I told McAnally that Frankel was trying to get help for his horse racing fantasy league. I had been in a fantasy horse racing league consisting of people working in the Los Angeles office of the Racing Form since 1990. A similar league had come into existence, with Frankel involved in that league.
“But why didn’t he like Potridee?” McAnally asked. “He keeps asking me to give him a horse, but when I finally do, he doesn’t like the horse.”
“Well,” I said, “that’s Bobby.”
I couldn’t help thinking of that morning later in the year when McAnally won the Grade I Vanity Handicap with none other than Potridee.
After Mehmet captured the Mervyn LeRoy Handicap in 1982, Frankel won the race again the following year with Fighting Fit. I interviewed Fighting Fit’s owner in the winner’s circle after the Mervyn LeRoy. The owner? Jerry Moss.
“Gosh, this is my first hundred-grander,” an excited Moss said. “I’ve had this horse since he was a yearling. Monty and Pat Roberts got him for me at a Keeneland sale. I’ve been an owner for four or five years, all with Bobby Frankel, who’s been just fantastic to work with.”
Twenty-six years after Moss won his first hundred-grander with Frankel, the owner and his wife, Ann, would win the $5 million Breeders’ Cup Classic with the John Shirreffs-trained Zenyatta in a moment considered one of the greatest in the storied history of the Great Race Place.
Frankel, as many have stated, had this gruff exterior. But I admired and respected him for many reasons. Look at the how long his assistants and grooms worked for him. Loyalty like that is rarely seen.
I admired Frankel because he was smart and never failed to tell you what he honestly thought. He was, to be sure, a straight shooter. And when he told you it was “this way” or “that way,” I noticed that, in time, he usually would be proved to be correct.

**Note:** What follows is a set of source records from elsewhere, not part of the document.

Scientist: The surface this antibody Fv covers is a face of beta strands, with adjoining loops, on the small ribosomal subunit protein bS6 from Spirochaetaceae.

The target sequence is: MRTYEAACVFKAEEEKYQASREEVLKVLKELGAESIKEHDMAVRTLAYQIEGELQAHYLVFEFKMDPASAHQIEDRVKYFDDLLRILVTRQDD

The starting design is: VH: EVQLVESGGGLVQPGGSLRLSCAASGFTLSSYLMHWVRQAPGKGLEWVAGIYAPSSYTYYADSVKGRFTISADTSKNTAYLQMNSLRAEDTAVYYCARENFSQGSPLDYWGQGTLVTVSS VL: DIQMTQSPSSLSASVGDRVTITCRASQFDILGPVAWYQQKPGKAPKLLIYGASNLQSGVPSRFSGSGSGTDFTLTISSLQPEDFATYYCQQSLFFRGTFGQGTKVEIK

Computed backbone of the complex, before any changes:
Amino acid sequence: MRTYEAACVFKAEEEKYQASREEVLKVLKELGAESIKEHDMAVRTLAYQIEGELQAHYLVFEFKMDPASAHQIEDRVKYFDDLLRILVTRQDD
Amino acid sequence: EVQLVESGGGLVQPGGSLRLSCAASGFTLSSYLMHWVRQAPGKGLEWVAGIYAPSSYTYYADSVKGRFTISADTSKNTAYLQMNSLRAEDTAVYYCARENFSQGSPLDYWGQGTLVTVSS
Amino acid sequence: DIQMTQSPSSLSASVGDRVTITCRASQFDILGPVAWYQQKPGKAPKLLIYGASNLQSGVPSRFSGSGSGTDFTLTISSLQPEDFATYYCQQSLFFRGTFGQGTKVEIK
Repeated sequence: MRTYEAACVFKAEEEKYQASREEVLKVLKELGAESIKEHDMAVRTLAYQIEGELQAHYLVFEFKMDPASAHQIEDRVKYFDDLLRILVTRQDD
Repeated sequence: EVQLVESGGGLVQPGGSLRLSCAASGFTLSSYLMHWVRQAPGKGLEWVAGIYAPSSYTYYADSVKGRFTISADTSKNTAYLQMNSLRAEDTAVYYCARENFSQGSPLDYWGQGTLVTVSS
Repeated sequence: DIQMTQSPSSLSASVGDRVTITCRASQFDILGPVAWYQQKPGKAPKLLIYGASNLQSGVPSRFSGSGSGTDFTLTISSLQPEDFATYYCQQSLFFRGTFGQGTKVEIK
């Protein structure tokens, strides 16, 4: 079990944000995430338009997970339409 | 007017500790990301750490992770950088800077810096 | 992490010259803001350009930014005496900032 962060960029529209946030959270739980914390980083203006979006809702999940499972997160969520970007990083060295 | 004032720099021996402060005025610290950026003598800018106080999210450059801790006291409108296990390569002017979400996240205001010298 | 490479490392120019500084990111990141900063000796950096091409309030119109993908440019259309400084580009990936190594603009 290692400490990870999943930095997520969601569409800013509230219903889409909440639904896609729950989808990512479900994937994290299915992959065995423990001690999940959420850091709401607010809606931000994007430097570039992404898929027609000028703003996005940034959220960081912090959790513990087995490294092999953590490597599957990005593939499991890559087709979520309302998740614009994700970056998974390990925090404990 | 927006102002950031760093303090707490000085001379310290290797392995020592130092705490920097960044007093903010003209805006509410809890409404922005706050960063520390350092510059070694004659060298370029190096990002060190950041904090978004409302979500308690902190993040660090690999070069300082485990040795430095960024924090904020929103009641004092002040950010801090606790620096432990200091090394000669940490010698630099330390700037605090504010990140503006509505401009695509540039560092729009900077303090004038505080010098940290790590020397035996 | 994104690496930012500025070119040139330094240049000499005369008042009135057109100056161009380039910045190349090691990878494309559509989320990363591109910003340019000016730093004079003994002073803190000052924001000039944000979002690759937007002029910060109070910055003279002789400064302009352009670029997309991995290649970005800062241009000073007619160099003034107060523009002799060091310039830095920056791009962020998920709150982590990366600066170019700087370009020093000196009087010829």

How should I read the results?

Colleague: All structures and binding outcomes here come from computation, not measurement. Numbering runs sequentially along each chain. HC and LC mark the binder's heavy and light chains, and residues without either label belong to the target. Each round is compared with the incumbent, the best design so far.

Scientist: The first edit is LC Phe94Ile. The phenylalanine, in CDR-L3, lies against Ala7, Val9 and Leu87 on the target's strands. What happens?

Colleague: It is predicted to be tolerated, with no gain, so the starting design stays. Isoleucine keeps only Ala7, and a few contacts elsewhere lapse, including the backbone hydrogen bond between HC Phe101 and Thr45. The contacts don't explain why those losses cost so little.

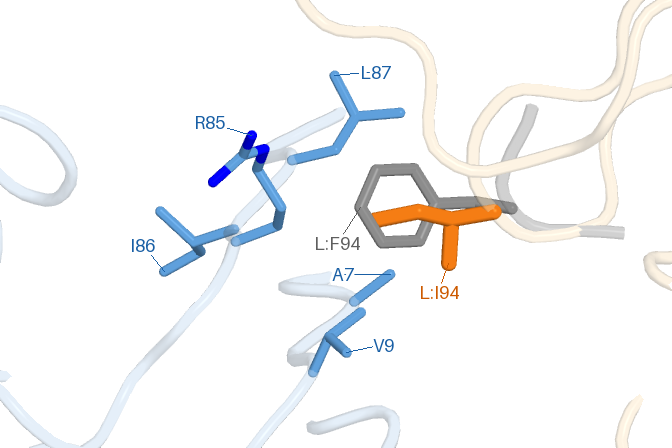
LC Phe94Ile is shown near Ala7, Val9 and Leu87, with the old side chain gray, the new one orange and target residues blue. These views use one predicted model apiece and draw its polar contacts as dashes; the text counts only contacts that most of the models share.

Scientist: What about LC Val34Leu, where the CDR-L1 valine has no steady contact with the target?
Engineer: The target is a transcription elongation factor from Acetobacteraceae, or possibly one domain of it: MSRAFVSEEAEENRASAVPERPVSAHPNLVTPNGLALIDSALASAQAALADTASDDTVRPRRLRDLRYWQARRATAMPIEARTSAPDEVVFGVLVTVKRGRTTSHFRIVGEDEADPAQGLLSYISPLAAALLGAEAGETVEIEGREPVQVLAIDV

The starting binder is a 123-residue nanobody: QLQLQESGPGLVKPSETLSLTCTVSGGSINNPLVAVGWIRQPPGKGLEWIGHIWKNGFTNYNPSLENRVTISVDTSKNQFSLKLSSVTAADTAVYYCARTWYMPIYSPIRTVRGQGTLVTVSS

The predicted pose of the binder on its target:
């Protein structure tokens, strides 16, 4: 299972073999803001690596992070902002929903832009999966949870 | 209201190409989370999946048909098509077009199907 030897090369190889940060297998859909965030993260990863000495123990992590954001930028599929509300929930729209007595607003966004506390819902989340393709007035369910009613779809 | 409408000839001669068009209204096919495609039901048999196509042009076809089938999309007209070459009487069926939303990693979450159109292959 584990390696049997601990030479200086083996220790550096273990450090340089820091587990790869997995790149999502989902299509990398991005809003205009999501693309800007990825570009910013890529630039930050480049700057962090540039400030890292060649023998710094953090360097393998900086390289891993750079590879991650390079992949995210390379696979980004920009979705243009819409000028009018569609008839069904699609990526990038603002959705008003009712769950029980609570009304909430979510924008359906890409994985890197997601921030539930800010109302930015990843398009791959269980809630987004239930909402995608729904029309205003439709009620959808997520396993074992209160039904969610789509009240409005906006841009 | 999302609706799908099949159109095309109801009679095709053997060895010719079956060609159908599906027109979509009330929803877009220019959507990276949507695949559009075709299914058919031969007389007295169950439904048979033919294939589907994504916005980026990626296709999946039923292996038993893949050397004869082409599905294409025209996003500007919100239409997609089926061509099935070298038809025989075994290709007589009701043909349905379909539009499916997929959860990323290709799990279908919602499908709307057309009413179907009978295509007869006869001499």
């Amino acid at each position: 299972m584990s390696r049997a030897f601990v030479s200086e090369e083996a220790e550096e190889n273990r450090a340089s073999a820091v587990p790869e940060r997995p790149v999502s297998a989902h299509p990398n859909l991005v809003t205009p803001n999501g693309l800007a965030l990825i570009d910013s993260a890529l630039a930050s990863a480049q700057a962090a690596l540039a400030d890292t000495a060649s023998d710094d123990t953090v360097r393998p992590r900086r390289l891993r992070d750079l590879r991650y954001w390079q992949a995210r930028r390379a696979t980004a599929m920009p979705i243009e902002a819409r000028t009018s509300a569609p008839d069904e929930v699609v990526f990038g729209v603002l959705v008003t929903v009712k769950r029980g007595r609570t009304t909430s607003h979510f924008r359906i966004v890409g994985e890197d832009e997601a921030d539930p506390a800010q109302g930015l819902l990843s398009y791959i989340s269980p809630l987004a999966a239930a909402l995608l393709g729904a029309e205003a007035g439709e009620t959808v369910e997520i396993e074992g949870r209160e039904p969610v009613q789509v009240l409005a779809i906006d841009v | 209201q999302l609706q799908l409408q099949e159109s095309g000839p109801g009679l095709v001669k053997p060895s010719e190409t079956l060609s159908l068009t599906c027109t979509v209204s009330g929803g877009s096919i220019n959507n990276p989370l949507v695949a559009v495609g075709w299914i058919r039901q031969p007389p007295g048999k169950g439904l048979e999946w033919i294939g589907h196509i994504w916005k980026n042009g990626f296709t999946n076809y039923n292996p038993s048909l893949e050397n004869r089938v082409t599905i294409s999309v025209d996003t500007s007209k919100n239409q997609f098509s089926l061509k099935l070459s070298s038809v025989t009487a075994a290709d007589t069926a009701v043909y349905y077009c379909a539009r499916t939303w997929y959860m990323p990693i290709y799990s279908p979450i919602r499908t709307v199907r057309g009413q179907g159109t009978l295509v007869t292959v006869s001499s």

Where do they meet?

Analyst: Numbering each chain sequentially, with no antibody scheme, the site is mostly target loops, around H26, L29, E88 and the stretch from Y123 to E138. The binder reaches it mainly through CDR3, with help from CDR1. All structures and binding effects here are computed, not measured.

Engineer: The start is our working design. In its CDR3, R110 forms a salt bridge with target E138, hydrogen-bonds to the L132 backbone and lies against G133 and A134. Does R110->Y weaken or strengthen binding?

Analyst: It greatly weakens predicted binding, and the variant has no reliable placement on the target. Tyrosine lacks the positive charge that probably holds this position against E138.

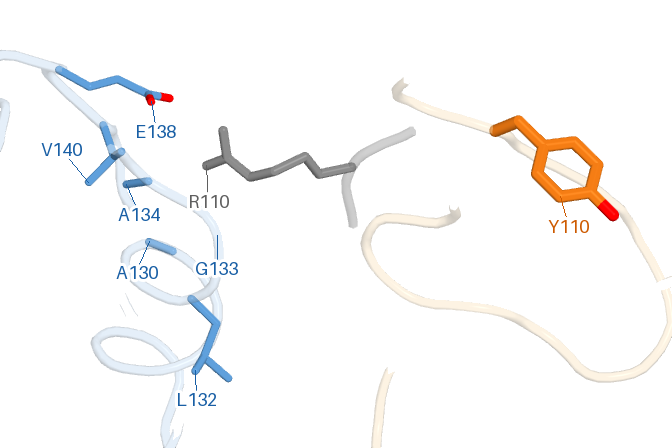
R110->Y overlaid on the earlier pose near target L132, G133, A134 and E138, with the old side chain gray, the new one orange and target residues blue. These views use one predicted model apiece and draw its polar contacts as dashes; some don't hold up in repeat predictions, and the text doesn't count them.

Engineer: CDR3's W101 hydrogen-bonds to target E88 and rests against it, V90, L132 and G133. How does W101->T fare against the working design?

For instance, at the 2006 Breeders’ Cup press party, I thoroughly enjoyed the half hour or so I spent talking with Frankel. Attending a party really was not exactly his favorite thing to do. I could sense that he was happy to spend quite a bit time talking with me because, I surmised, at least he knew me. I was happy to take full advantage of the situation and talk with him for as long as he wanted.
One of the topics of our conversation was Rafael Bejarano. Frankel insisted that if Bejarano would come to Southern California, he would be a big success.
It wasn’t until about a year later that Bejarano did relocate to Southern California. Since joining the Southern California colony, Bejarano has won titles at two Santa Anita winter-spring meets, two Hollywood Park meets, two Oak Tree meets and a Del Mar meet.
In terms of what he had predicted for Bejarano, Bobby Frankel was right, as usual.